A Sour Familiarity

The above topic…Narcissistic Parent Versus Loving Parent. Good points…we have to put it in perspective given that we’re grandparents but we could also apply this to our parenting. Our grandchild has the right to her grandmothers (both of us). I do not expect to be apart of decision making as she is my grandchild, not my child and I choose to respect her mama’s rules as I want my own rules to be respected (but can she and has she respected my rules when she had time with my children?? Unsure. Perhaps she is worried I will do as she has done and denigrate the child in front of her, tough to say and just a guess at best. I am capable of admitting my wrongs. I have NO memory of her ever being able to nor saying she was “sorry” for anything. It has to be altered to fit our situation as you can see…but it’s the type of parent I strive to be…a LOVING PARENT. Also, you can’t just throw money at kids…they need our love and our PRESENCE…. In the end, this is all my fault, anyway. I allowed this, you see. I didn’t want to complain so I would allow them free reign over me to say and do pretty much whatever they want. My first husband tried to point it out to me but I figured he’s controlling and abusive so I couldn’t really trust what he was saying stuff like, “you know your mom and sister only come over here to see the girls…they don’t care about you.” Why would a controlling, abusive person want anyone else horning in on their deal? So I didn’t listen. My friends and 2nd husband finally were good about helping me see and I’m glad they did…it turned out to be true.

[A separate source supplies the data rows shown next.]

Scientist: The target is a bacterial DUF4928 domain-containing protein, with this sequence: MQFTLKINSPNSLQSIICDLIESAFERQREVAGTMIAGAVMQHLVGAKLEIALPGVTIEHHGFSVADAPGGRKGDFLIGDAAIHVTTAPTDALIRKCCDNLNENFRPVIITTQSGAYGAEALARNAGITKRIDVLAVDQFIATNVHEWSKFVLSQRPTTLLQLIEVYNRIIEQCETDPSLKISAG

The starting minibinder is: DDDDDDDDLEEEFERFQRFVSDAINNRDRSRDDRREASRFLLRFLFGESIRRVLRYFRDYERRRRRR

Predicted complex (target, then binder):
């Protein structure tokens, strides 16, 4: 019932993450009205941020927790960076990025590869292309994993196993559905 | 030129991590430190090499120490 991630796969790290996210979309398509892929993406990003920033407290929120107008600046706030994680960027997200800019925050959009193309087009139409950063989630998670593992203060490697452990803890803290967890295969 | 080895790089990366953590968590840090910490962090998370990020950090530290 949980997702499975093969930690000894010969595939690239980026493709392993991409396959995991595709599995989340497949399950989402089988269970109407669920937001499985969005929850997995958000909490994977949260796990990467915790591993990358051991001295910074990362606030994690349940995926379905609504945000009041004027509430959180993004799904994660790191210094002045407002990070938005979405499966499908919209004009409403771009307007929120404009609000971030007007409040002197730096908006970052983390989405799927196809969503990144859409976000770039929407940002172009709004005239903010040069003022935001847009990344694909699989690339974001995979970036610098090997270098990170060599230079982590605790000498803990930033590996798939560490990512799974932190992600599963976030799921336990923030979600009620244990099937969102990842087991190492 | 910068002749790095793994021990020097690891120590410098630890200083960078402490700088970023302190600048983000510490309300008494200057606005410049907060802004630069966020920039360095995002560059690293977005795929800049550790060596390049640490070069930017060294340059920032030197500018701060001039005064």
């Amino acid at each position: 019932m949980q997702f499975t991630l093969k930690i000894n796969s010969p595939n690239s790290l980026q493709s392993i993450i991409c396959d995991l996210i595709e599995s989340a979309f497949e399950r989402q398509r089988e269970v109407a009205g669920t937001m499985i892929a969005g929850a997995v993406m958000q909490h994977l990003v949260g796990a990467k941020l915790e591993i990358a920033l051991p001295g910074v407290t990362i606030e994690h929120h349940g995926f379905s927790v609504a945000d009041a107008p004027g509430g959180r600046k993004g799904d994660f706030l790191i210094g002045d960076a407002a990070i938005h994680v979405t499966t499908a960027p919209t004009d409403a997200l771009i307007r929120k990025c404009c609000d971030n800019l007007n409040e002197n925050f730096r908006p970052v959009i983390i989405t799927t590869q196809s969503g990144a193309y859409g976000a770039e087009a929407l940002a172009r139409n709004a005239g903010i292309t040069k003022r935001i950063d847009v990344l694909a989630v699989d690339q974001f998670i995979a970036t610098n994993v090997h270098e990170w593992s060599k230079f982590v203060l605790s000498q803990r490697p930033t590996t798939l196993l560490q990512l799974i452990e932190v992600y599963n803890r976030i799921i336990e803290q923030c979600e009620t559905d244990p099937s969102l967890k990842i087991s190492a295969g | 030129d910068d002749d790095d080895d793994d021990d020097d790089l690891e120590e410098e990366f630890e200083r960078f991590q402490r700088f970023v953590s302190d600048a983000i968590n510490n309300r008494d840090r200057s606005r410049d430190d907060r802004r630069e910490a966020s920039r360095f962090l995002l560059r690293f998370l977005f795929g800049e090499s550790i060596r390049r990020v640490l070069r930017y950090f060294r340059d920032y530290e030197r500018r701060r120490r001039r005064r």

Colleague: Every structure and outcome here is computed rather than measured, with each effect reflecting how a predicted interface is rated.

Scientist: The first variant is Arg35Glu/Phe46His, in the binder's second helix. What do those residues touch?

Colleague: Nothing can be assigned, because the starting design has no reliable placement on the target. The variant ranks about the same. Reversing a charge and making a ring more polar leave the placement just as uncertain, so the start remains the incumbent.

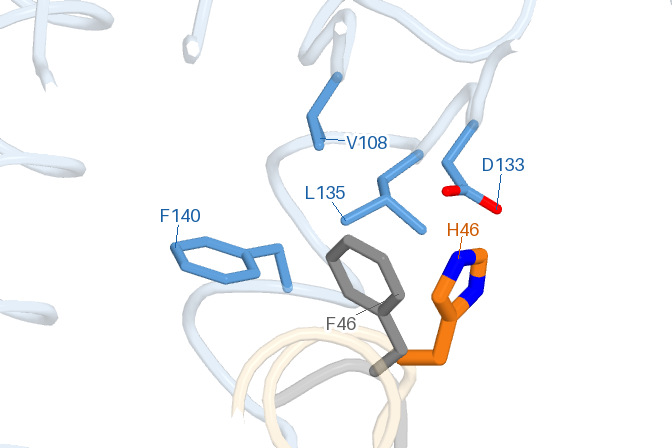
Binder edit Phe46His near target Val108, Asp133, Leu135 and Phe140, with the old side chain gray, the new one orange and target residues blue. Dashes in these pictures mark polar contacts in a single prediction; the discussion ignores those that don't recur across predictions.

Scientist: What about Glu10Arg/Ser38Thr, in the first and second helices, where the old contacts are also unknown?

*I will say, financially (in the past), she always tried to help me. I can say that. Absolutely. Not all of these apply to be sure..but some have an awfully sour familiarity. These past few years have been quite the challenge. From dealing with health issues (getting care, etc) to being harassed out of a job I’d long worked so hard for due to said health issues to missing my addicted daughter and having no idea where she could be. Apparently, the person I once trusted MOST felt it best to choose THIS time to keep from me our grandchild. I can’t imagine kicking someone when they’re down like this…knowingly. I just can’t imagine it. Instead, I got chastised for not being there more for HER. I got scolded and asked why I hadn’t sent her any money. If I had money to send, trust when I say it would’ve been hers. But starting out at 15.00 per hour as a single mother didn’t leave me in a good place money wise. I took grandbaby whenever she could let me, whenever I could. It was just never enough in her eyes.